◆ Requirement: Using the data below, output the first line and every line after it up to and including the line containing "Target, the Knr4/Smi1-like", exactly as written and with nothing added.
════════
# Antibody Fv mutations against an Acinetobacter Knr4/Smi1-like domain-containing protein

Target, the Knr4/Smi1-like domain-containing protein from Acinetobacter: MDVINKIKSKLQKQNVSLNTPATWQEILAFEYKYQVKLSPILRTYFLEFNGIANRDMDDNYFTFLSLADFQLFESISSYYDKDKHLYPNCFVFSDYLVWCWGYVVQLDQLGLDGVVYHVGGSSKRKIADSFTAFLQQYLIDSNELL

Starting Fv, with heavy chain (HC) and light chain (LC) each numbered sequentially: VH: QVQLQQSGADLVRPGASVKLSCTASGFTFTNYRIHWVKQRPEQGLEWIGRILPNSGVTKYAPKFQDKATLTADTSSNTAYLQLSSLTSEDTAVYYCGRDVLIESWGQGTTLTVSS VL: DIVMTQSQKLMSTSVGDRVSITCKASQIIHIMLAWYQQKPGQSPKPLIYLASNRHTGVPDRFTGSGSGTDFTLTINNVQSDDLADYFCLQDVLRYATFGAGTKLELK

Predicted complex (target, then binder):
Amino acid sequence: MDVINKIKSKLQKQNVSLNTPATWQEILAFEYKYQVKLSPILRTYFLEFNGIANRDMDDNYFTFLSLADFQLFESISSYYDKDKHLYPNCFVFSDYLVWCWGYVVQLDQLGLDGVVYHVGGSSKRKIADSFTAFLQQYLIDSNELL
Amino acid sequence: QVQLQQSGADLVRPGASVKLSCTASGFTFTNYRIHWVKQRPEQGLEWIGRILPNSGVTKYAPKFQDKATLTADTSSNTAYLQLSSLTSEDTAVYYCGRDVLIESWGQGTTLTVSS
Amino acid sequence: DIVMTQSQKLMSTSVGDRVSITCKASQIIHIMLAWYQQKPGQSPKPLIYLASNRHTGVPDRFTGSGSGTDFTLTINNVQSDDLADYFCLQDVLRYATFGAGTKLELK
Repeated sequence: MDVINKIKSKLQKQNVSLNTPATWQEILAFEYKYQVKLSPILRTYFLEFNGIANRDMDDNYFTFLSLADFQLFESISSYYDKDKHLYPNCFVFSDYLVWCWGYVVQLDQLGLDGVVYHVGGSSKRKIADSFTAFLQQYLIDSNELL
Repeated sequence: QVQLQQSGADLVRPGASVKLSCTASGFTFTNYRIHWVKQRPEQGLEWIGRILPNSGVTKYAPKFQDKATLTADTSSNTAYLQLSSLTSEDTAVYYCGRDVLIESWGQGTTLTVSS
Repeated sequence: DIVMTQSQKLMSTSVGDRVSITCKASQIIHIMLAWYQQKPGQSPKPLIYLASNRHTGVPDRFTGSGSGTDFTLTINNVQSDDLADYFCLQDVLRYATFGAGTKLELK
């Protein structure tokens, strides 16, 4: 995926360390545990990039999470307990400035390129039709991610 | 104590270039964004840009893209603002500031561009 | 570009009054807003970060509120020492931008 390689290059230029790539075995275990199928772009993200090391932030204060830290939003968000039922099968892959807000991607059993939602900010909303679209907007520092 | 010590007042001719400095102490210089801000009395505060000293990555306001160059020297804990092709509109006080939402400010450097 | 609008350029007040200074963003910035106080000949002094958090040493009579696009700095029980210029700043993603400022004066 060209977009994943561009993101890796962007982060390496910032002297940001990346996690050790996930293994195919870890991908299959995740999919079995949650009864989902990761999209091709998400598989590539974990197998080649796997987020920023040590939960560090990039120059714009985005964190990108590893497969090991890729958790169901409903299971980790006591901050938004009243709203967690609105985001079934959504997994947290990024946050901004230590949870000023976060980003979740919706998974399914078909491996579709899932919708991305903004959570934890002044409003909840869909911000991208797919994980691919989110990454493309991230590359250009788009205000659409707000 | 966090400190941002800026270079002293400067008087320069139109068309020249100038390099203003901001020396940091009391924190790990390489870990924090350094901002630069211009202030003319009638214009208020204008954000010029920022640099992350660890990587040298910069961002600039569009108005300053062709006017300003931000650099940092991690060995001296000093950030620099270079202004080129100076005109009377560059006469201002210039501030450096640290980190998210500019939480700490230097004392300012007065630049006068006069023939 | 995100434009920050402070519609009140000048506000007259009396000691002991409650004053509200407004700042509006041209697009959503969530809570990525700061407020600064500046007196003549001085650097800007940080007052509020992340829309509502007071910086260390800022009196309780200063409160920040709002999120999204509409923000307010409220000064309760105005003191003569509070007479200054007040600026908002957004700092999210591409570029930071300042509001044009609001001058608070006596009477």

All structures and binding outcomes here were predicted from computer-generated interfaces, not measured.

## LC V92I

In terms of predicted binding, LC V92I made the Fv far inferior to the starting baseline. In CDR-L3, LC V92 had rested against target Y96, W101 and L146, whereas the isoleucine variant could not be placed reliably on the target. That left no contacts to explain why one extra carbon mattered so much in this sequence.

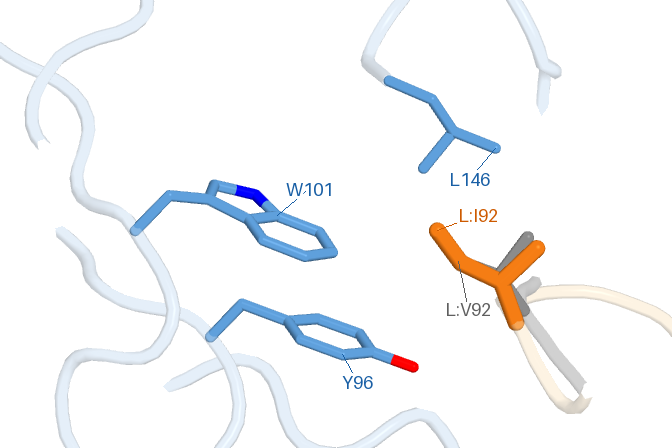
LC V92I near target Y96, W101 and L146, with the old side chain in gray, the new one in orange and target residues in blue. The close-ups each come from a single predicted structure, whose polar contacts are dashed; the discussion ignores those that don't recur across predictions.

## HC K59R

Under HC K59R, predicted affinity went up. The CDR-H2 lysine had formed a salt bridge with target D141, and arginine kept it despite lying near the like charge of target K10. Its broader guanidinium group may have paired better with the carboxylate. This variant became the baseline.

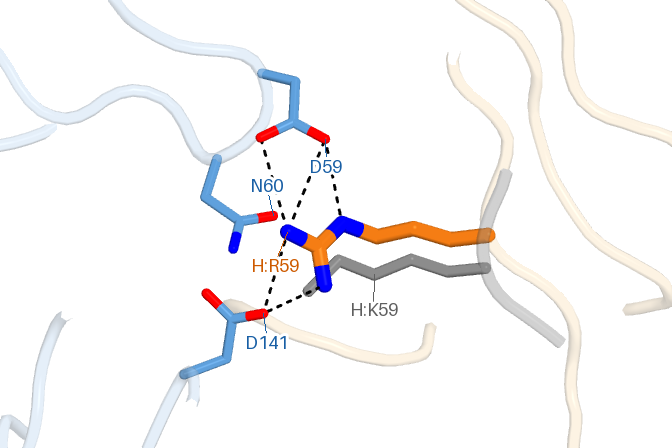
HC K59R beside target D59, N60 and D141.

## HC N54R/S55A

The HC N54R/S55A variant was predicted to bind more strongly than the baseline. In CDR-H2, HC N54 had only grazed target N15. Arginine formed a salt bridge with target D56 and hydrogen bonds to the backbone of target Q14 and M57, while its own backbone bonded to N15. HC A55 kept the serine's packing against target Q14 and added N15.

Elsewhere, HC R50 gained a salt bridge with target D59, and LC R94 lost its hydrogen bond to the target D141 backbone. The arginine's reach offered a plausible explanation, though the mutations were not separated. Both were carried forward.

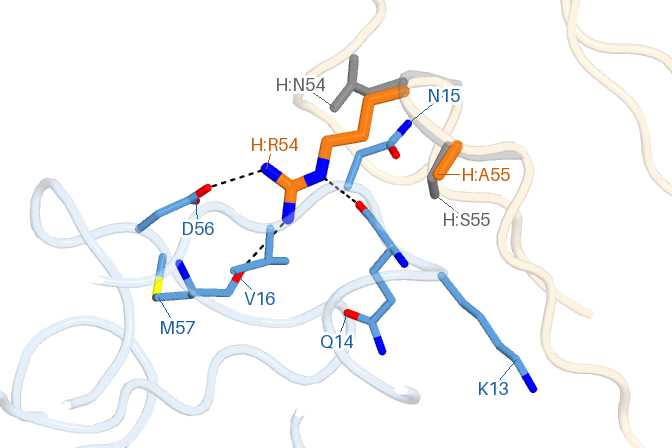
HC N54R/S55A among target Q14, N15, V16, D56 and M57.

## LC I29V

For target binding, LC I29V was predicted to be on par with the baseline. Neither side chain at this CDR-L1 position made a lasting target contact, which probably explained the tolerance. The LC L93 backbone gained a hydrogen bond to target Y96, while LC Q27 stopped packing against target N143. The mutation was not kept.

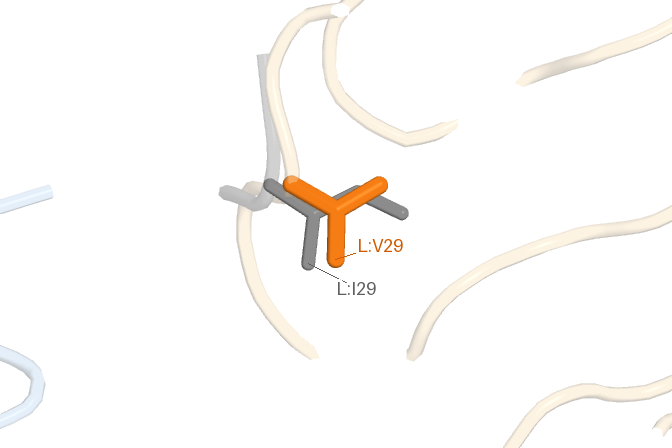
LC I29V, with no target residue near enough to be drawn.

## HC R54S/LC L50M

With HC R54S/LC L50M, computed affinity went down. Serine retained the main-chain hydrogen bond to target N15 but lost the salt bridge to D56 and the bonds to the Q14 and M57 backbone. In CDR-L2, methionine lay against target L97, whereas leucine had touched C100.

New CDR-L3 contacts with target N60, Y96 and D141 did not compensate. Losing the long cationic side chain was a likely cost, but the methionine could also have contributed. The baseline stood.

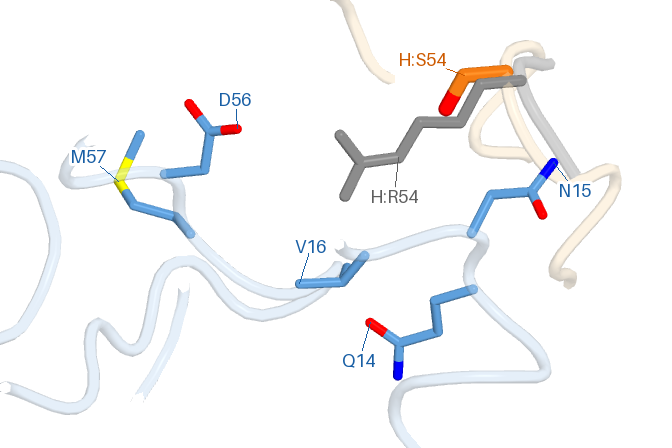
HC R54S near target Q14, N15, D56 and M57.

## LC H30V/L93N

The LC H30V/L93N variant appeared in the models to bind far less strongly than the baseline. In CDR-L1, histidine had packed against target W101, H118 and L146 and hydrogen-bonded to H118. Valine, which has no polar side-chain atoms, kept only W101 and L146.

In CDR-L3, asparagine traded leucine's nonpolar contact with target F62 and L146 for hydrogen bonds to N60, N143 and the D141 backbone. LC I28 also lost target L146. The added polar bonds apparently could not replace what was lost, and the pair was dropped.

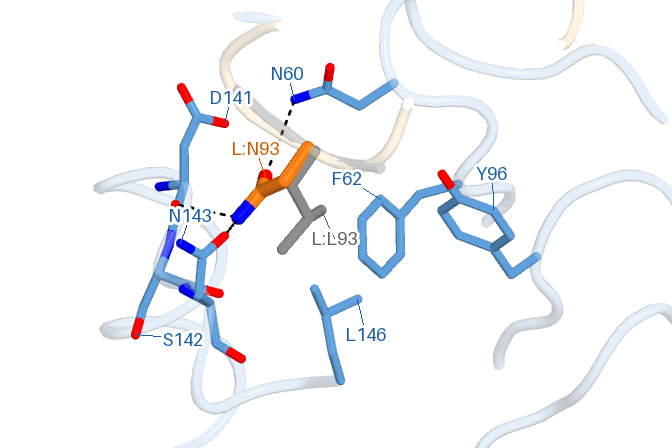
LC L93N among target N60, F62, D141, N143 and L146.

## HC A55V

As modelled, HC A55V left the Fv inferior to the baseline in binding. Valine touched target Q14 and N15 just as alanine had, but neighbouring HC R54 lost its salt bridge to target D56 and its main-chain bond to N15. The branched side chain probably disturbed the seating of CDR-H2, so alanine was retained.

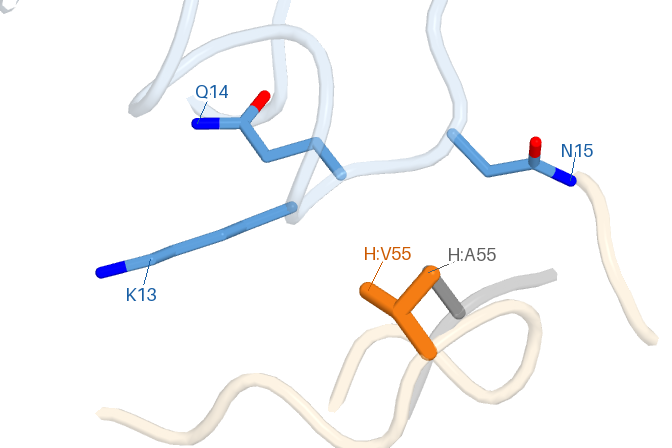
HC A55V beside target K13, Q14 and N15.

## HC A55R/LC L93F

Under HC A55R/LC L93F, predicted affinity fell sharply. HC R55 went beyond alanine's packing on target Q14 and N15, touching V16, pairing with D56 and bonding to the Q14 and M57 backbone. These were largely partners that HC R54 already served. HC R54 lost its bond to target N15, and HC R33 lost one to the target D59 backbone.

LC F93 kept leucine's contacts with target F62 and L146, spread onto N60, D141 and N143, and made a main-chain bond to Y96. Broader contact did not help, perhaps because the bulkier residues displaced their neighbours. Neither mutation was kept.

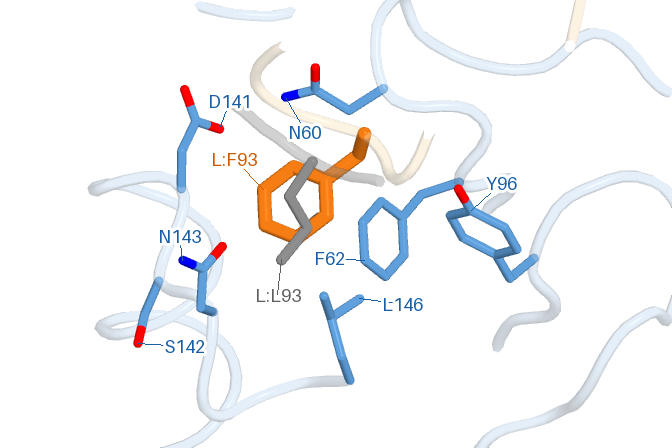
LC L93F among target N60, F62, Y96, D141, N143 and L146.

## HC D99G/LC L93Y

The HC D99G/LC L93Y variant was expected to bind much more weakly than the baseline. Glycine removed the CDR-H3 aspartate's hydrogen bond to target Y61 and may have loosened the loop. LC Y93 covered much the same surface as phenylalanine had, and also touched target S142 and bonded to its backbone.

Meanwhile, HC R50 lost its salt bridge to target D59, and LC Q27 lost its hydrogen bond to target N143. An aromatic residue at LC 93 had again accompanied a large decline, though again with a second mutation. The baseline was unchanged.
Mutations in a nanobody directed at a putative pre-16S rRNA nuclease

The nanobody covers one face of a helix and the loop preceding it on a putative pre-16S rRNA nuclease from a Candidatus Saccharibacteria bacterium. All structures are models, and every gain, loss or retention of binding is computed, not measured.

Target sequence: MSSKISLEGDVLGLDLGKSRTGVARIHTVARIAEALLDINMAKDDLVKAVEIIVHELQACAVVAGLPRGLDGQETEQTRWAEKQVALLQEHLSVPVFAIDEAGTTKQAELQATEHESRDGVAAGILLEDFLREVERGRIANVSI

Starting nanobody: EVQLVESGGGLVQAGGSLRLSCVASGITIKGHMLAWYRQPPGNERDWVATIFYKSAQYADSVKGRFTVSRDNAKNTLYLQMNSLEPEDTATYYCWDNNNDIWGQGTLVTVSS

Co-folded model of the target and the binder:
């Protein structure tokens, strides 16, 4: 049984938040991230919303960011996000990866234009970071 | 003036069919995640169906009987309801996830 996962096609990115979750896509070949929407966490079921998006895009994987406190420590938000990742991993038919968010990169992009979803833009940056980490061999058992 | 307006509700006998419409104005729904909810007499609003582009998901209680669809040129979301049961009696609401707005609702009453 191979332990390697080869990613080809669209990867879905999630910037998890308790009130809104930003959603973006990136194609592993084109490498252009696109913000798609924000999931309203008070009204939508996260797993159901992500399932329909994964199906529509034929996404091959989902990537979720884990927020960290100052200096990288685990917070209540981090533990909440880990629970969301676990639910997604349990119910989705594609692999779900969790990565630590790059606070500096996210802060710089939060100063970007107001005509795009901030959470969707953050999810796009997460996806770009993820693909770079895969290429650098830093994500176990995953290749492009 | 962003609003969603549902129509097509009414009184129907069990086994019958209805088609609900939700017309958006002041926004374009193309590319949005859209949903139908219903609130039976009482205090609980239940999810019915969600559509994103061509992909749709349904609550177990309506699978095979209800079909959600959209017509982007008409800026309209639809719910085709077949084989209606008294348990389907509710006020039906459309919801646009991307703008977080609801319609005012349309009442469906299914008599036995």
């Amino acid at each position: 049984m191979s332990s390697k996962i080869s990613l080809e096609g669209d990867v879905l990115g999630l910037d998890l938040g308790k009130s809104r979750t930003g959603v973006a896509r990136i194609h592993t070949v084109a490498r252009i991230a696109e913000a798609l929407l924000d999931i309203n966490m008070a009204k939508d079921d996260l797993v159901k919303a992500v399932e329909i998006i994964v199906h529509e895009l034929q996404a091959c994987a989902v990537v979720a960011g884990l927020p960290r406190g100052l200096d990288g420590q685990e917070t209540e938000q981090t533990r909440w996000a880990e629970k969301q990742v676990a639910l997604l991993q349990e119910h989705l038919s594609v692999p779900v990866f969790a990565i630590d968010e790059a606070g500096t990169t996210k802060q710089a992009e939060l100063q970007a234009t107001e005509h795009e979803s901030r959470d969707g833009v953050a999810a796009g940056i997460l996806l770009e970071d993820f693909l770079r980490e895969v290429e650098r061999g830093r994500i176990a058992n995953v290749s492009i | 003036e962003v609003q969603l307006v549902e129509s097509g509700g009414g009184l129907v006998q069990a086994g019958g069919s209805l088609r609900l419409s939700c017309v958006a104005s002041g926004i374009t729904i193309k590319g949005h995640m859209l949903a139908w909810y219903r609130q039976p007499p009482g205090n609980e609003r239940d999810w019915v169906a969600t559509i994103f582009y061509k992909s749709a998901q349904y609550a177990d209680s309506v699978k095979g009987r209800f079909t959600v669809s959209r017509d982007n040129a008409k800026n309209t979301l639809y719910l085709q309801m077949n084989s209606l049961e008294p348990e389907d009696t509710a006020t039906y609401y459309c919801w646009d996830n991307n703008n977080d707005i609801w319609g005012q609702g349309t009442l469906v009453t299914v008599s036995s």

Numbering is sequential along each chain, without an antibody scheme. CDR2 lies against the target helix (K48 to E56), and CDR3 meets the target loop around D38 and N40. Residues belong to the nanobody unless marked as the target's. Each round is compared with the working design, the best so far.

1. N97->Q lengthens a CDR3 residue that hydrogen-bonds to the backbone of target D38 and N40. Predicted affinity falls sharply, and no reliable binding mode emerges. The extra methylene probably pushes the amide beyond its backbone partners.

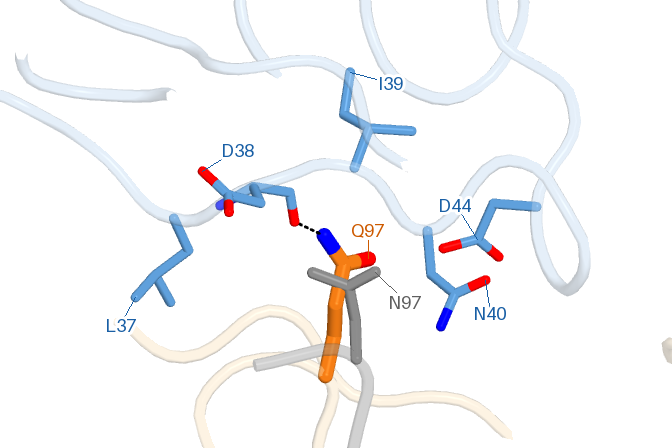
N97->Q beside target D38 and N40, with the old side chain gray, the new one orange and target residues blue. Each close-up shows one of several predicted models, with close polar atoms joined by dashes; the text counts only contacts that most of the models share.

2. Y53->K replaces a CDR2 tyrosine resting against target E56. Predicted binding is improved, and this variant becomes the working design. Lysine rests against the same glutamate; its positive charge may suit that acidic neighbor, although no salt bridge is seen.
════════
◆ Result:
# Antibody Fv mutations against an Acinetobacter Knr4/Smi1-like domain-containing protein

Target, the Knr4/Smi1-like domain-containing protein from Acinetobacter: MDVINKIKSKLQKQNVSLNTPATWQEILAFEYKYQVKLSPILRTYFLEFNGIANRDMDDNYFTFLSLADFQLFESISSYYDKDKHLYPNCFVFSDYLVWCWGYVVQLDQLGLDGVVYHVGGSSKRKIADSFTAFLQQYLIDSNELL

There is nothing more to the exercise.